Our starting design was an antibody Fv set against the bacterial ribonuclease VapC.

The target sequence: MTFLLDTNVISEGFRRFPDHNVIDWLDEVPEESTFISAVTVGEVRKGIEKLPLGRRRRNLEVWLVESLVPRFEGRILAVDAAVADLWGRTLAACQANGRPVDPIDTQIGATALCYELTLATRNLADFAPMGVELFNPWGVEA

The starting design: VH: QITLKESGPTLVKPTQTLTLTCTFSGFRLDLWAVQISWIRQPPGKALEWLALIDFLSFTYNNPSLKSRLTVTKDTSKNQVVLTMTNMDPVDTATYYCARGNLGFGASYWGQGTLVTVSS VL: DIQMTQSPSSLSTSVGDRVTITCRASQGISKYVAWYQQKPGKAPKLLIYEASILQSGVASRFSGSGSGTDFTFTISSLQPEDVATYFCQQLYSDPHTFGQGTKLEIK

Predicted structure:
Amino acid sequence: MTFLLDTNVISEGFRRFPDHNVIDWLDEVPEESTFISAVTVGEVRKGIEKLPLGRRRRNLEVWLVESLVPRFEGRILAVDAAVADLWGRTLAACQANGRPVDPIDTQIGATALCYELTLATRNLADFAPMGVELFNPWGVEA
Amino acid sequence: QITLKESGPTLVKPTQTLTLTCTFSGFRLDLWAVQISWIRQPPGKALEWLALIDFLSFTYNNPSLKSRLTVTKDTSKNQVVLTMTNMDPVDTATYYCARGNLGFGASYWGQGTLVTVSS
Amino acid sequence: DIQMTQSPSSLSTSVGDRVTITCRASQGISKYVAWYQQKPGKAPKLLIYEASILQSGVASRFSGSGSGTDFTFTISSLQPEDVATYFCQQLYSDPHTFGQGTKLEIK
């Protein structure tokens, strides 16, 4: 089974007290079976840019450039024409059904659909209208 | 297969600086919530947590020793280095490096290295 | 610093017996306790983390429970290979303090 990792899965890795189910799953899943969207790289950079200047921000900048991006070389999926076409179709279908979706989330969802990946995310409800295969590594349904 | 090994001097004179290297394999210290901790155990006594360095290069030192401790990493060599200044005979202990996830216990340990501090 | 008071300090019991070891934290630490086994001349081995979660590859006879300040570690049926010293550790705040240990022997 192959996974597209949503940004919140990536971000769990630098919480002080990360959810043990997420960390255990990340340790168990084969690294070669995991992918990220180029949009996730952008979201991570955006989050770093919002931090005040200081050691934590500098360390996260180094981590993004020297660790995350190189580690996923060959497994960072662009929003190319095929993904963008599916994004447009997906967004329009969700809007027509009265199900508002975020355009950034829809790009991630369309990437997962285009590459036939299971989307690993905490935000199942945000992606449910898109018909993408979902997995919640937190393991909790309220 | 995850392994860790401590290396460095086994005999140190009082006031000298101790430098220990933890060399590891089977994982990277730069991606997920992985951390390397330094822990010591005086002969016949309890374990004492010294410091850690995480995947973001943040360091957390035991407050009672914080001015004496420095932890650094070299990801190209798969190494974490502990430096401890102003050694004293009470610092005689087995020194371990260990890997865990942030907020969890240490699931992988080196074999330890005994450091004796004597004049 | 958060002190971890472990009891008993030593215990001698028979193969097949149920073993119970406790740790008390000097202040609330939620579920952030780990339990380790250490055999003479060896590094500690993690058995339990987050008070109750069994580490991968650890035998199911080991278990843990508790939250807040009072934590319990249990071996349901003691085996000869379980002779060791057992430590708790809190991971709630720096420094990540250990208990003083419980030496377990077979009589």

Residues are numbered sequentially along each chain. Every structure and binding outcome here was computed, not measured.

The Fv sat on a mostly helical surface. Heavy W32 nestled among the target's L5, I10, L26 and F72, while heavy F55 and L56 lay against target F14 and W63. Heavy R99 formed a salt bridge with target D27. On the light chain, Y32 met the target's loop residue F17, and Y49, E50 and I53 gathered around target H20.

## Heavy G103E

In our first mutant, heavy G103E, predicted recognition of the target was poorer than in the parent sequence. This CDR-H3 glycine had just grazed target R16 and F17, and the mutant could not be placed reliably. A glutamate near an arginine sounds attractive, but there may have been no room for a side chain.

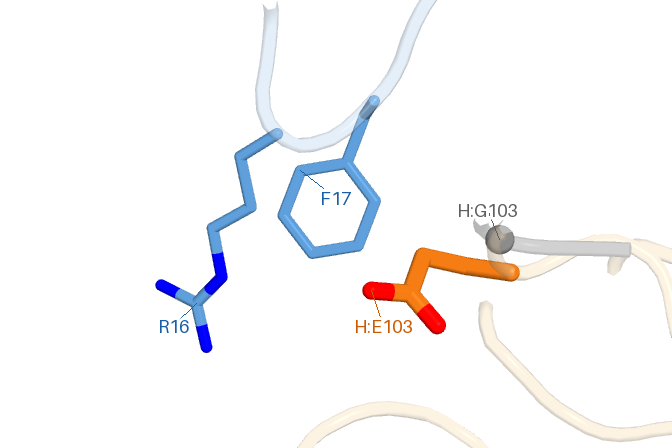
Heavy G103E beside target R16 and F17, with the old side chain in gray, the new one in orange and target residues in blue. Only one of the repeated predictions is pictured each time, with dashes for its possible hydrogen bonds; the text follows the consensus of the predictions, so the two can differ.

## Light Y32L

* * * *

Tally the lines above in which the string "starting" occurs, and give the total with nothing added.

2